SLICES, a scientific instrument for the networking community
Serge Fdida, Nikos Makris, Thanasis Korakis, Raffaele Bruno, Andrea Passarella, Panayiotis Andreou, Bartosz Belter, Cedric Crettaz, Walid Dabbous, Yuri Demchenko, Raymond Knopp
TL;DR
The paper addresses the fragmentation of experimental networking research by proposing SLICES as a formal European scientific instrument under the ESFRI framework. It outlines a design-driven approach grounded in SDN/NFV, network slicing, disaggregation, and FAIR data management, and demonstrates these principles through a 5G-inspired use case that encompasses disaggregated RAN/CN, MEC, and cloud-native orchestration. The authors detail architecture guidelines, the integrated research life cycle aligned with EOSC, and interoperability mechanisms, illustrating how SLICES can enable reproducible, scalable experiments across multiple European sites.

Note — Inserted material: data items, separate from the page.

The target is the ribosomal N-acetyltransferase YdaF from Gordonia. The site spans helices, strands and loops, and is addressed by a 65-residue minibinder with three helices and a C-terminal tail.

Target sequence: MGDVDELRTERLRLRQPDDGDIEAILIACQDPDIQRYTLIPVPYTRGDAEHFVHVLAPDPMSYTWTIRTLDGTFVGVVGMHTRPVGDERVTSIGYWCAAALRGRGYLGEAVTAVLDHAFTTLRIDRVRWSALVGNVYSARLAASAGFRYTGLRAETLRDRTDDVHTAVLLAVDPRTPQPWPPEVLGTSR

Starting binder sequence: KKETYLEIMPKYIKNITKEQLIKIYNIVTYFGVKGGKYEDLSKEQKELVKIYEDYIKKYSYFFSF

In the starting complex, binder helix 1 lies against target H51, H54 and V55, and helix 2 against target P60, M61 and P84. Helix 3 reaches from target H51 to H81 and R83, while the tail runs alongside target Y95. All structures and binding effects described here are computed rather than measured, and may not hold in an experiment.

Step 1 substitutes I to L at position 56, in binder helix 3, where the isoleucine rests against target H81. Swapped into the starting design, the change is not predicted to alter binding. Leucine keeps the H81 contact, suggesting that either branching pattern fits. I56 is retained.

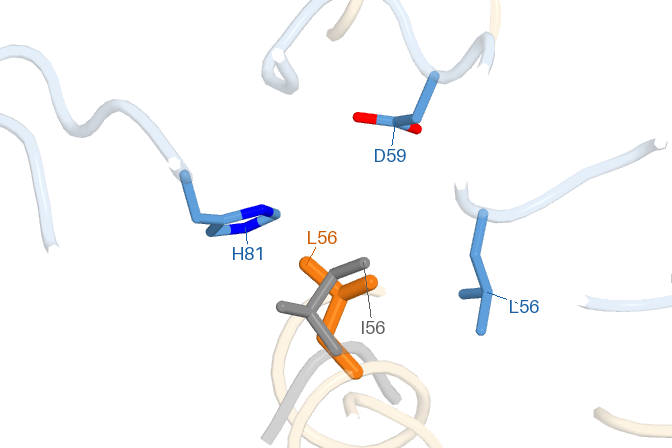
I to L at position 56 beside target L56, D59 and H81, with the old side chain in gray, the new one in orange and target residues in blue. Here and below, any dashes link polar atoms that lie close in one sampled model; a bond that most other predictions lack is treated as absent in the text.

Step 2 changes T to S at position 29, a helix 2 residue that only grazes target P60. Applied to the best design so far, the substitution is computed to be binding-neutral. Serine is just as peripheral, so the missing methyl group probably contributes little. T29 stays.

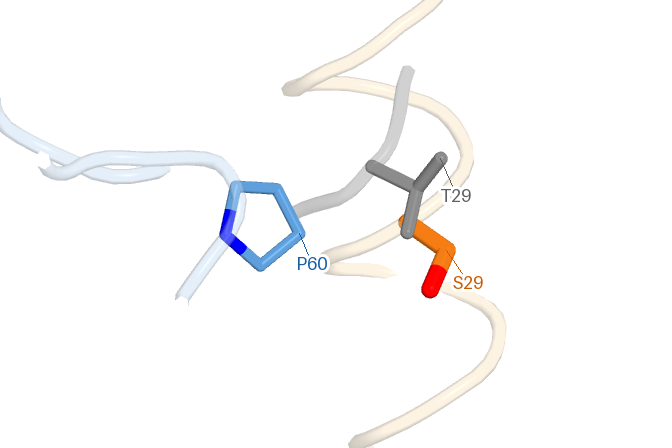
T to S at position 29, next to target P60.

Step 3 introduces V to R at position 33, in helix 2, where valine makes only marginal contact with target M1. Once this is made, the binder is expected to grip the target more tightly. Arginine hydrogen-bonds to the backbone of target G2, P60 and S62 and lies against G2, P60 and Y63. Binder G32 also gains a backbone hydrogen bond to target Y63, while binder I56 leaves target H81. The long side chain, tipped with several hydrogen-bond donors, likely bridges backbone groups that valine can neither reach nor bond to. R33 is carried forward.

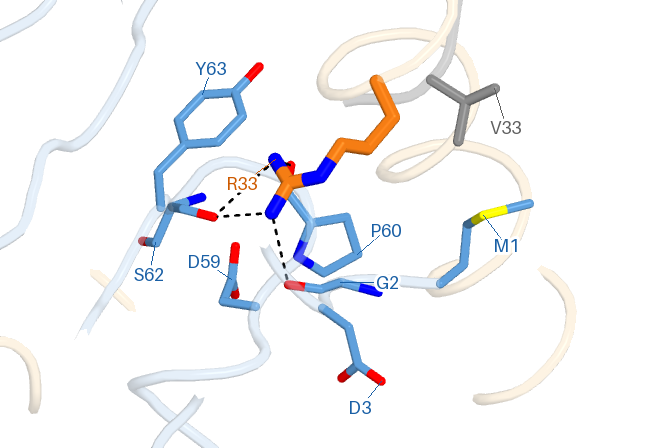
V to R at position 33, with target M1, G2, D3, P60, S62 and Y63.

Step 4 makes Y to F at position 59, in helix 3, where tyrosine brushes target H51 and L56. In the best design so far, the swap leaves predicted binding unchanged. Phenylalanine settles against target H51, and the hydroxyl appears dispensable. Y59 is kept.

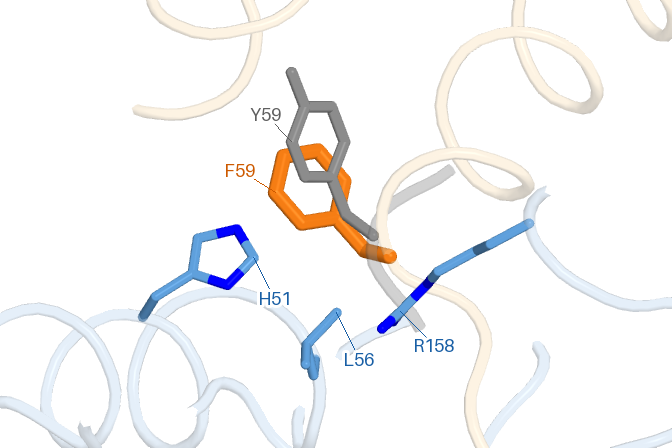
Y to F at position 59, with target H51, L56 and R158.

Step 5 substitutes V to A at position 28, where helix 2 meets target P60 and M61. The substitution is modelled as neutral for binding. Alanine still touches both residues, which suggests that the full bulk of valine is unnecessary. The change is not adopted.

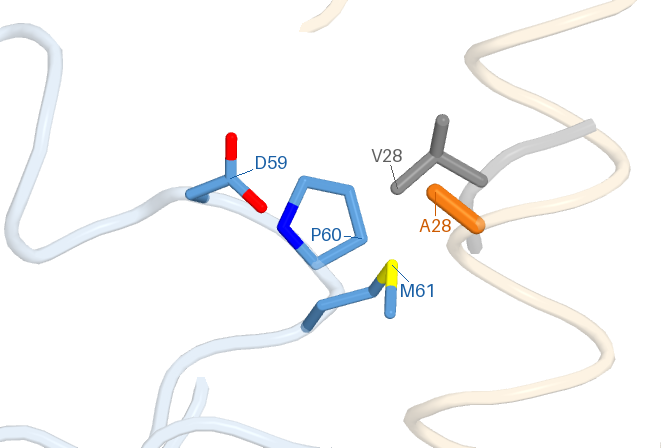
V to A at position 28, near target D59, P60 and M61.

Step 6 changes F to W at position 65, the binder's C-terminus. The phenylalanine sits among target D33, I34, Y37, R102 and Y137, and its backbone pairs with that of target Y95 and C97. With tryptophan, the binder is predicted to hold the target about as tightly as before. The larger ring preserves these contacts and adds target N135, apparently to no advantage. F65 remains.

The work highlights the practical significance of a shared, programmable testbed infrastructure for accelerating radical and incremental innovations in future digital infrastructures and beyond-5G/6G research.
Abstract
A science is defined by a set of encyclopedic knowledge related to facts or phenomena following rules or evidenced by experimentally-driven observations. Computer Science and in particular computer networks is a relatively new scientific domain maturing over years and adopting the best practices inherited from more fundamental disciplines. The design of past, present and future networking components and architectures have been assisted, among other methods, by experimentally-driven research and in particular by the deployment of test platforms, usually named as testbeds. However, often experimentally-driven networking research used scattered methodologies, based on ad-hoc, small-sized testbeds, producing hardly repeatable results. We believe that computer networks needs to adopt a more structured methodology, supported by appropriate instruments, to produce credible experimental results supporting radical and incremental innovations. This paper reports lessons learned from the design and operation of test platforms for the scientific community dealing with digital infrastructures. We introduce the SLICES initiative as the outcome of several years of evolution of the concept of a networking test platform transformed into a scientific instrument. We address the challenges, requirements and opportunities that our community is facing to manage the full research-life cycle necessary to support a scientific methodology.